La catedral del reguetón que nació en Medellín
No se puede entender el reguetón contemporáneo sin mencionar Perro Negro, la discoteca más emblemática de Medellín que se ha convertido en un ícono global del género. Este espacio, que comenzó como un sueño entre amigos, hoy recibe a las mayores estrellas del reguetón y ha expandido su concepto a Miami y Madrid.
Los fundadores: Samuel Granados y Alejandro Cardona
La historia comienza con dos amigos de la infancia que se conocieron en el barrio Belén de Medellín. Samuel Granados, economista graduado de EAFIT, y Alejandro Cardona, comunicador social de la misma universidad, compartían una pasión por el reguetón que los llevaría a crear algo extraordinario. Ambos recuerdan con cariño sus primeras experiencias con el género, escuchando canciones como Latigazo de Daddy Yankee o Felina de Héctor & Tito en sus años de adolescencia.

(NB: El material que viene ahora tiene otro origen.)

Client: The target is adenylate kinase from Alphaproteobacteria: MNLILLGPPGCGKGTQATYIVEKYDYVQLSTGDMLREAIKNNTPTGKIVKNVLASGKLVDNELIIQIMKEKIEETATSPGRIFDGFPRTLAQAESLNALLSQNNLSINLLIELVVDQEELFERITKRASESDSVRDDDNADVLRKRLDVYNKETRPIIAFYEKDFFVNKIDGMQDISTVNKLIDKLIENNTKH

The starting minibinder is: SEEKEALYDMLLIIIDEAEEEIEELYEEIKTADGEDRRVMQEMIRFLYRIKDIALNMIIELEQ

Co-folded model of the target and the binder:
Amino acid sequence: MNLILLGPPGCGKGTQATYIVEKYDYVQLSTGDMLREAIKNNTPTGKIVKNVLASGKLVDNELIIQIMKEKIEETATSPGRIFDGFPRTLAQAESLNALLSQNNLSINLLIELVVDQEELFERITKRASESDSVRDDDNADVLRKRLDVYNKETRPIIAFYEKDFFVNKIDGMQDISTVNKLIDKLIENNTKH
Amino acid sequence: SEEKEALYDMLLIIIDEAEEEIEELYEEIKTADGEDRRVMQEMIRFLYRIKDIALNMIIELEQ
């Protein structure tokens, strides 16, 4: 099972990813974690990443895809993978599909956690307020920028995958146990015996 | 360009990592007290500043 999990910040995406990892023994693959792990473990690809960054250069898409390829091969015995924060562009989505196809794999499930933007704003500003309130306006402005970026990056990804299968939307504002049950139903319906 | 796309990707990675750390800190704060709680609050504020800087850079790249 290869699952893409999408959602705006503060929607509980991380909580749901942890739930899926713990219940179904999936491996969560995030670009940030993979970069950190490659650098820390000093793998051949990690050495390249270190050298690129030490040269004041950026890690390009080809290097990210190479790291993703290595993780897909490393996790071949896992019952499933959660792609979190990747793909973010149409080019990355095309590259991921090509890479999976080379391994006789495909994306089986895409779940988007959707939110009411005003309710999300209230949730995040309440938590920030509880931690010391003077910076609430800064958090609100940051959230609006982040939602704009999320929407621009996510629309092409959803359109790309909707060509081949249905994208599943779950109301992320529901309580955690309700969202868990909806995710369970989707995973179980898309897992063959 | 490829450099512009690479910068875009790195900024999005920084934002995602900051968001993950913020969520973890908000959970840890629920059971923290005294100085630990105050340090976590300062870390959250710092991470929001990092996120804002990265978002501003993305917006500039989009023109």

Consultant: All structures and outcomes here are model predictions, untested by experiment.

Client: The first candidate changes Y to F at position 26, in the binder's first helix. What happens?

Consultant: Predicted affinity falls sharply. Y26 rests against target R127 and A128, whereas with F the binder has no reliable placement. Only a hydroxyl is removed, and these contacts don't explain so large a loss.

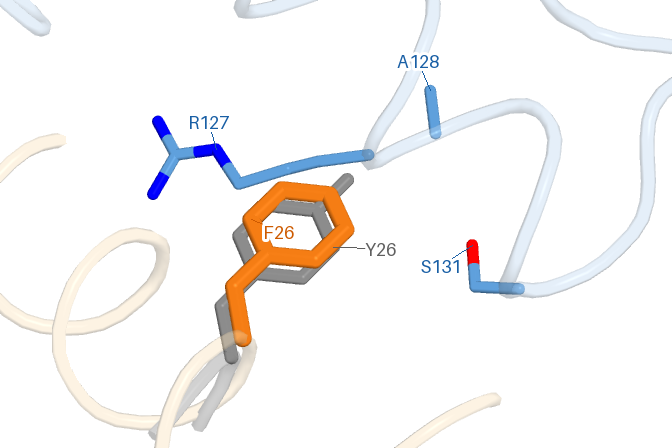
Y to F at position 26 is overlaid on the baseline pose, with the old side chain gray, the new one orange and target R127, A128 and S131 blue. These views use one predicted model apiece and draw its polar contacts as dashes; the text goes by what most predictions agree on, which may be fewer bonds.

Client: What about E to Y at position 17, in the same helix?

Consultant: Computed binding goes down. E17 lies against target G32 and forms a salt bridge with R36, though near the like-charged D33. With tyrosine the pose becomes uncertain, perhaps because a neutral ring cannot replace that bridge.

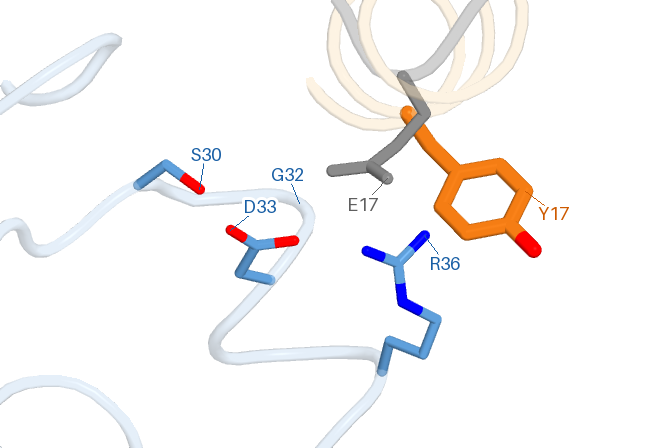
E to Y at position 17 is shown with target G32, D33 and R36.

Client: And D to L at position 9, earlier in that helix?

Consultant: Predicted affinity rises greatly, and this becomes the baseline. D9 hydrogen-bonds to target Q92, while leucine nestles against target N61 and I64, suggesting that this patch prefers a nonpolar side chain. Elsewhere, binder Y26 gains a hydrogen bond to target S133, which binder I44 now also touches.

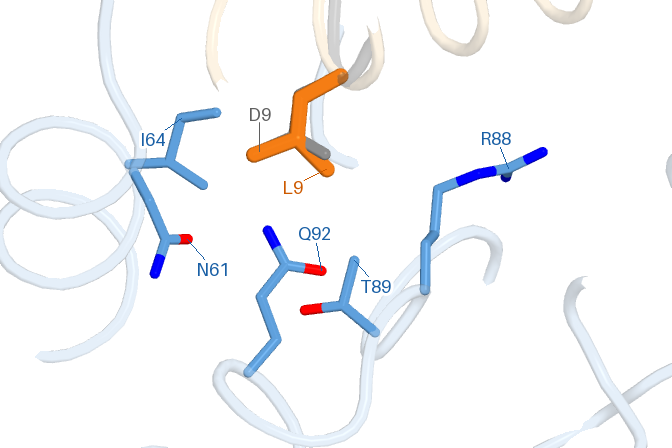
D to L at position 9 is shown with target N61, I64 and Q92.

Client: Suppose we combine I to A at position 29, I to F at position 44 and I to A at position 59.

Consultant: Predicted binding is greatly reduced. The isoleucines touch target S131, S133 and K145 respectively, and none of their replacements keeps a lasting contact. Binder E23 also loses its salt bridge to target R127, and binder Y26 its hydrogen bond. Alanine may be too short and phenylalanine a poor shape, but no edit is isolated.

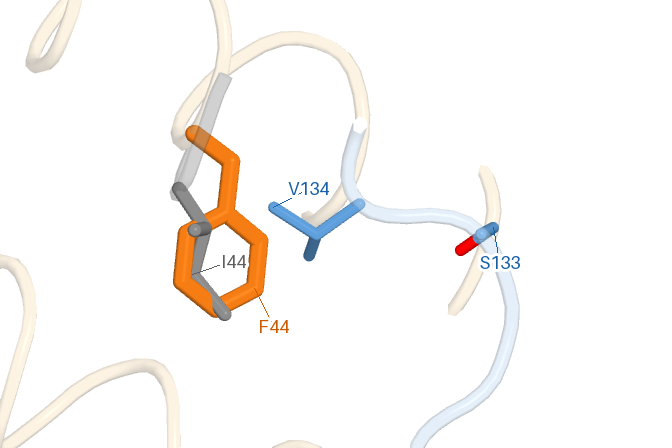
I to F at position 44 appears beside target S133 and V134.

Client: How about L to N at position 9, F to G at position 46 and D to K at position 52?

En 2017, junto con otros socios, materializaron su visión: una discoteca dedicada exclusivamente al reguetón y el dembow. Lo que comenzó como un local pequeño y oscuro en Medellín, con paredes negras y un icónico letrero de Dale Duro, pronto se convertiría en el epicentro de la cultura reguetonera.
El fenómeno Bad Bunny y la canción que cambió todo
Uno de los momentos definitorios ocurrió en 2022, cuando Bad Bunny visitó Perro Negro después de su concierto en el Estadio Atanasio Girardot. "Fue una locura total", recuerda Samuel Granados. "Cuando la gente se dio cuenta de que Bad Bunny había entrado, enloquecieron. Fans pegados de las rejas, montándose... tocó llamar a la policía".

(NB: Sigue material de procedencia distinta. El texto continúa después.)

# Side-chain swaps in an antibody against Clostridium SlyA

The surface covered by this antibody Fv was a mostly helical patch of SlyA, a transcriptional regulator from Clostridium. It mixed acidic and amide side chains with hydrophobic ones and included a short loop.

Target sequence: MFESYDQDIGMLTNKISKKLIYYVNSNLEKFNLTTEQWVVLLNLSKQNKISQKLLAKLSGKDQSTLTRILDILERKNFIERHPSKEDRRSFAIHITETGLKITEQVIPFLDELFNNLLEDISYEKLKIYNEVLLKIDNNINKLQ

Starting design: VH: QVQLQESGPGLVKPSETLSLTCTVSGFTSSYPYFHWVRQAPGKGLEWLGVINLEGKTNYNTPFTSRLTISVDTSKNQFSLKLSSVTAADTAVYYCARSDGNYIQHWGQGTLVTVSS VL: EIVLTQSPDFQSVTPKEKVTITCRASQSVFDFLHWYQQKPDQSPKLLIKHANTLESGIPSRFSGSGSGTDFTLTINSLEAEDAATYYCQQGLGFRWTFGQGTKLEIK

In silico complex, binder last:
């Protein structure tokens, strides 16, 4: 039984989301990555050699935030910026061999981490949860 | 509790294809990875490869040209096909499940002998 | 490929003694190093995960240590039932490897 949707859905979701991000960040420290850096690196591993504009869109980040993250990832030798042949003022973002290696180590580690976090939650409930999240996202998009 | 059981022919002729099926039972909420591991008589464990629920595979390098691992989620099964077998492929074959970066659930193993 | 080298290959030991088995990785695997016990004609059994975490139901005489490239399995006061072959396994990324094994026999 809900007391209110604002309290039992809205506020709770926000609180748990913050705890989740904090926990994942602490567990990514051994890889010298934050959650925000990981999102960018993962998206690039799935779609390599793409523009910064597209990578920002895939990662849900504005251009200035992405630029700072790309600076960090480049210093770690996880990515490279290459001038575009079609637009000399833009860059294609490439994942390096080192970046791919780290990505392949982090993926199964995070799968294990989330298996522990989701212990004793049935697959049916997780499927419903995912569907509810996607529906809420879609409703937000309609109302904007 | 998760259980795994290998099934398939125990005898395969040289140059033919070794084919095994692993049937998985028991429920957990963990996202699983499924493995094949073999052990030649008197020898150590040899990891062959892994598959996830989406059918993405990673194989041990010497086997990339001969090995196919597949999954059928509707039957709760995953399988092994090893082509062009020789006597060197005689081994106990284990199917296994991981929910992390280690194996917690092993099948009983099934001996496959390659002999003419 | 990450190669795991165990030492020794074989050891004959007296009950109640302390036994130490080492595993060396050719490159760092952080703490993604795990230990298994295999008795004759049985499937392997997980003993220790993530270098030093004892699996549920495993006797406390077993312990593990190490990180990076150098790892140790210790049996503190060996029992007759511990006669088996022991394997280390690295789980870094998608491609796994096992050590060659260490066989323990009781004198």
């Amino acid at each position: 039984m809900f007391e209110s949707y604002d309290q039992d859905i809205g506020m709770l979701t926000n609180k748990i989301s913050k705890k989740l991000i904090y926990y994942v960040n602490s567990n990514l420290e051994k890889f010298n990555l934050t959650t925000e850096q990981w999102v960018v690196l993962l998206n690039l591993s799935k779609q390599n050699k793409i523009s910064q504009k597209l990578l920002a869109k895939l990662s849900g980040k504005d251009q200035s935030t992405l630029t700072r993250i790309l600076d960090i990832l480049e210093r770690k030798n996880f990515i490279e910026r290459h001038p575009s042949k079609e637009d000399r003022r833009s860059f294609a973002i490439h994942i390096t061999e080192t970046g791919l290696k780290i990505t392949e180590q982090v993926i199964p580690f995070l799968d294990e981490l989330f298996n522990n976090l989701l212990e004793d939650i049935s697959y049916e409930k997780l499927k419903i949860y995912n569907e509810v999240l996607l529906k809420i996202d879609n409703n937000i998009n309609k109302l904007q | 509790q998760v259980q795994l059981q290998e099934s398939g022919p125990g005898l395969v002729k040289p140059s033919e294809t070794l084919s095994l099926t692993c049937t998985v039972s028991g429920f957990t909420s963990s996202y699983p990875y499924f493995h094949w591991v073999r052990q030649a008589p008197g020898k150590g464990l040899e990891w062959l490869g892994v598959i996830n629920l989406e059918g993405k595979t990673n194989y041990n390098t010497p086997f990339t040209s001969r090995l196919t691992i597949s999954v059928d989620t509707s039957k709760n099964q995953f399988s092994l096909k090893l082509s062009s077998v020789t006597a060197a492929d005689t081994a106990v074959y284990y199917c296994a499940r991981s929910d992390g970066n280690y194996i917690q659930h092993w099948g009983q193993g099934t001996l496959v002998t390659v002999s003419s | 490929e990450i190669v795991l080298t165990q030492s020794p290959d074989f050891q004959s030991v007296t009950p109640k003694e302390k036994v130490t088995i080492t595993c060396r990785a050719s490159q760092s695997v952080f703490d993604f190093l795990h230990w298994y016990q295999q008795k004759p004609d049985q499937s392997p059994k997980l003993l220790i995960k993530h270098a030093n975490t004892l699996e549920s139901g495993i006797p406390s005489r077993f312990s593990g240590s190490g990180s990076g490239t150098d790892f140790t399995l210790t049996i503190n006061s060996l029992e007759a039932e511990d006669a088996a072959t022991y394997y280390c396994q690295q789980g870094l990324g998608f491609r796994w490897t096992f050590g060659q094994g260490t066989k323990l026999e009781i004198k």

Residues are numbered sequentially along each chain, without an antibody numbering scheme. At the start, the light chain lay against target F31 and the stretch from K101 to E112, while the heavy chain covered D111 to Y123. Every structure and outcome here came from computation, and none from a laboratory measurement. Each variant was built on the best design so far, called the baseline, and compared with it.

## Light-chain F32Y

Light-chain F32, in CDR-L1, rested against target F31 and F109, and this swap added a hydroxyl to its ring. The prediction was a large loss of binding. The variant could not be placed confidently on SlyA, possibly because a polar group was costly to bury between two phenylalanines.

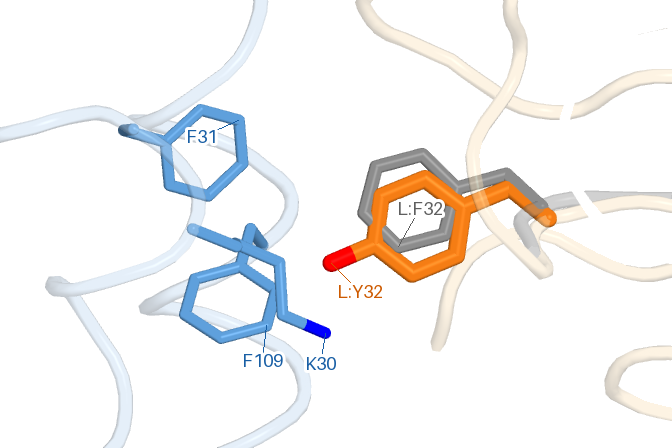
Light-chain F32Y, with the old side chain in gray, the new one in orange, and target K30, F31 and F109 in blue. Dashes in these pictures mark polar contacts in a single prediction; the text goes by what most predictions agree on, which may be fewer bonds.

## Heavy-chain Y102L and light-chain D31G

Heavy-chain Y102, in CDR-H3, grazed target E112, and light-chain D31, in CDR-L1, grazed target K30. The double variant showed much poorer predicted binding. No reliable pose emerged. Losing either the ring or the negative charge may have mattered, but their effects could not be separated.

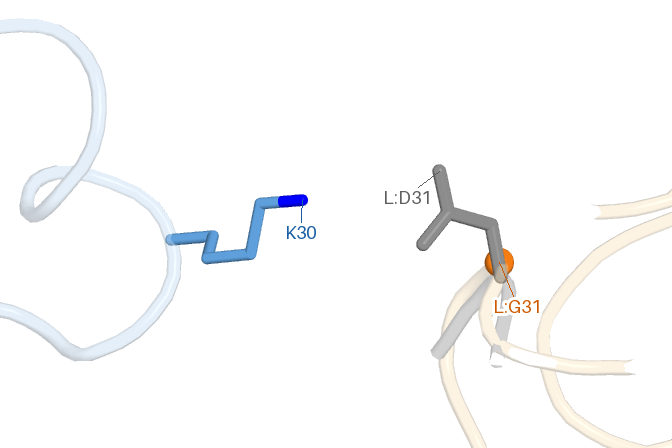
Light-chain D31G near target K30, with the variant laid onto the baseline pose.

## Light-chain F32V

Pero el verdadero punto de inflexión llegó cuando Bad Bunny lanzó su canción Perro Negro en colaboración con Feid, cuyo coro dice: "Vamo' a celebrarlo en Perro Negro". La sincronía fue perfecta: la canción se lanzó justo cuando Samuel y Alejandro inauguraban la segunda sede de la discoteca en Miami. "Fue un antes y un después en la vida del club", confiesa Granados.
Las estrellas que han hecho historia en Perro Negro
La lista de artistas que han frecuentado Perro Negro es impresionante. Karol G ha visitado el lugar en múltiples ocasiones, incluyendo una noche memorable después de terminar su relación con Anuel. Maluma también ha dejado su marca, llegando a presentar temas inéditos en el club. Ryan Castro expresó que sintió que "estaba realmente pegado en la ciudad" cuando se presentó allí, mientras que Blessd y Feid han tenido presentaciones históricas.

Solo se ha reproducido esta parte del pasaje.